Со временем, пусть и с большой неохотой, но мы все-таки пришли к тому, чтобы экспериментировать друг на друге. Все проходило у Тони дома, в условиях, которые мы считали близкими к лабораторным. То есть, рассматривая картины, мы затыкали уши специальными такими затычками; а слушая музыку, завязывали глаза регбийным носком. Испытуемому давалось пять минут на созерцание, скажем, «Руанского собора» Моне или на прослушивание отрывка из симфонии Брамса, а потом он подробно описывал свою реакцию. Поджимал губы, как беспробудный пьяница, и периодически задумчиво умолкал. Все аналитические методы типа «форма и содержание», которые мы учили в школе, для данного случая не подходили. Мы пытались докопаться до чего-то, что было гораздо проще, честнее и глубже, — до самых элементарных истин. Что ты чувствуешь и как изменяется твое восприятие, если ты выполняешь все рекомендуемые установки?

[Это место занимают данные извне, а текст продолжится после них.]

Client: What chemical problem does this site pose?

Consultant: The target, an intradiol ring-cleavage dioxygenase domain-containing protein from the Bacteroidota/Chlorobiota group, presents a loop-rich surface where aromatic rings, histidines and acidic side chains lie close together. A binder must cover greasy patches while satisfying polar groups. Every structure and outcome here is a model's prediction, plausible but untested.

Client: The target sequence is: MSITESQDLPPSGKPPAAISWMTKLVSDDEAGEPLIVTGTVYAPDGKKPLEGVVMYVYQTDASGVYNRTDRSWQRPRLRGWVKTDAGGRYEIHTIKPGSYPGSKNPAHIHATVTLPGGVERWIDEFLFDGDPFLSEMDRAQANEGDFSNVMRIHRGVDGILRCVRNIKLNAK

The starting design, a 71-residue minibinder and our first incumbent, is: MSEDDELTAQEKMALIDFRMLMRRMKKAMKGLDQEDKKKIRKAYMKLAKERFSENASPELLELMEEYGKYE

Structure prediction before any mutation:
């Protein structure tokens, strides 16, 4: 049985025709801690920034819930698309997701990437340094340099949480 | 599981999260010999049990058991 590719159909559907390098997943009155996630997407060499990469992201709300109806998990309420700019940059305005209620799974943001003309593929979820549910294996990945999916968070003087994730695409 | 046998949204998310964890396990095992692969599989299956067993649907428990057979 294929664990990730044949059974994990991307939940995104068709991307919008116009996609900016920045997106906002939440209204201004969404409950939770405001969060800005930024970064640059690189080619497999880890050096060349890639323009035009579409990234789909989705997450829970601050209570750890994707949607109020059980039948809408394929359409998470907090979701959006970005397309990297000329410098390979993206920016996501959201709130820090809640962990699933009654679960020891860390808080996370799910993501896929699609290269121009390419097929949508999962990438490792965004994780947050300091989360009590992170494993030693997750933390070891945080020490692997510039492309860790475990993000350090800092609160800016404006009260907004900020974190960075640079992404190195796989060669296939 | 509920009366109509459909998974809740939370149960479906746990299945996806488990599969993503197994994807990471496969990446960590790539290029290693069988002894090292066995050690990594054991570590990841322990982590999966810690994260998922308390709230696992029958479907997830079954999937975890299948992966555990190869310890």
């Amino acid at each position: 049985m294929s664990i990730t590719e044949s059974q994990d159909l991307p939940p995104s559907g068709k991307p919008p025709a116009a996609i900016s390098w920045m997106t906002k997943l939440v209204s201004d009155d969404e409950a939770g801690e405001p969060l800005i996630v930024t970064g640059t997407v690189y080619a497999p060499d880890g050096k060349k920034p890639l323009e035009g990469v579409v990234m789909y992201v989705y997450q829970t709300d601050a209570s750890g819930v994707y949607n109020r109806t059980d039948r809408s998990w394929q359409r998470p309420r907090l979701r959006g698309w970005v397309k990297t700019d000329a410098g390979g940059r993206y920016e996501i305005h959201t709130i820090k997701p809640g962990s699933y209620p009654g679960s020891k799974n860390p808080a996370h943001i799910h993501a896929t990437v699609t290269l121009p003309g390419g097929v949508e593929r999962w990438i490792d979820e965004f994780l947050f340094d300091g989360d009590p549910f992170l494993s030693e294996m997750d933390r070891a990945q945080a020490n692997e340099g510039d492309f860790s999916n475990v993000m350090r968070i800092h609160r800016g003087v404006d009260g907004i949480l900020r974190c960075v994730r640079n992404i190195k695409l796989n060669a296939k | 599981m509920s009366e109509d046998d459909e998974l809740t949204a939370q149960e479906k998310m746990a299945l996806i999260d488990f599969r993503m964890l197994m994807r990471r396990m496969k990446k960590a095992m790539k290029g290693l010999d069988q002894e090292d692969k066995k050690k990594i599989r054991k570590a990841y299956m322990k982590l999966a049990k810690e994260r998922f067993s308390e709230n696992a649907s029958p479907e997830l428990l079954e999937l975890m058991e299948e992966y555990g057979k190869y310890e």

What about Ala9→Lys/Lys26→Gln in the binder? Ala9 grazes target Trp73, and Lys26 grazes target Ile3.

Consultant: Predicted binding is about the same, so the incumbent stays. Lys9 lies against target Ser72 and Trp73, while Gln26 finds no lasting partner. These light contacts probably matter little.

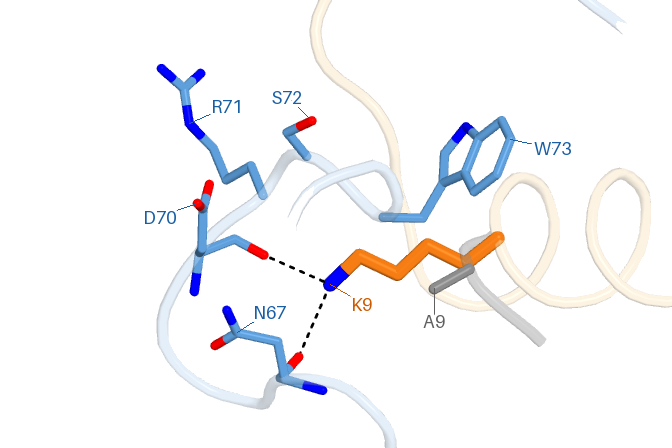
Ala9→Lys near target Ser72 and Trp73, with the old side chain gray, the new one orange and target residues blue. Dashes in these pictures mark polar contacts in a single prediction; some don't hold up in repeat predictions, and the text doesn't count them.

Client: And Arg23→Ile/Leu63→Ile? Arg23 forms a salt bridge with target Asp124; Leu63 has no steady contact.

Тони всегда отвечал на вопросы с закрытыми глазами, хотя это было вовсе не обязательно. Он хмурил брови, тихонько мычал, а потом выдавал:

— Мышечное напряжение, в основном — руки, ноги. Бедра подрагивают. Возбуждение, да. По-моему, все-таки возбуждение. Такое радостное оживление, вот. Приятная легкость в груди. Уверенность в своих силах. Но не самодовольство, нет. А вообще настроение добродушное, но решительное. Самое подходящее настроение для небольшого дружеского эпатажа.

Я все записывал в нашу тетрадку, в правый столбец. В левом уже был обозначен источник вдохновения: «Глинка. „Руслан и Людмила“. 9.12.63».

Все это было частью обширной программы, которую мы проводили с целью помочь всему миру осознать себя.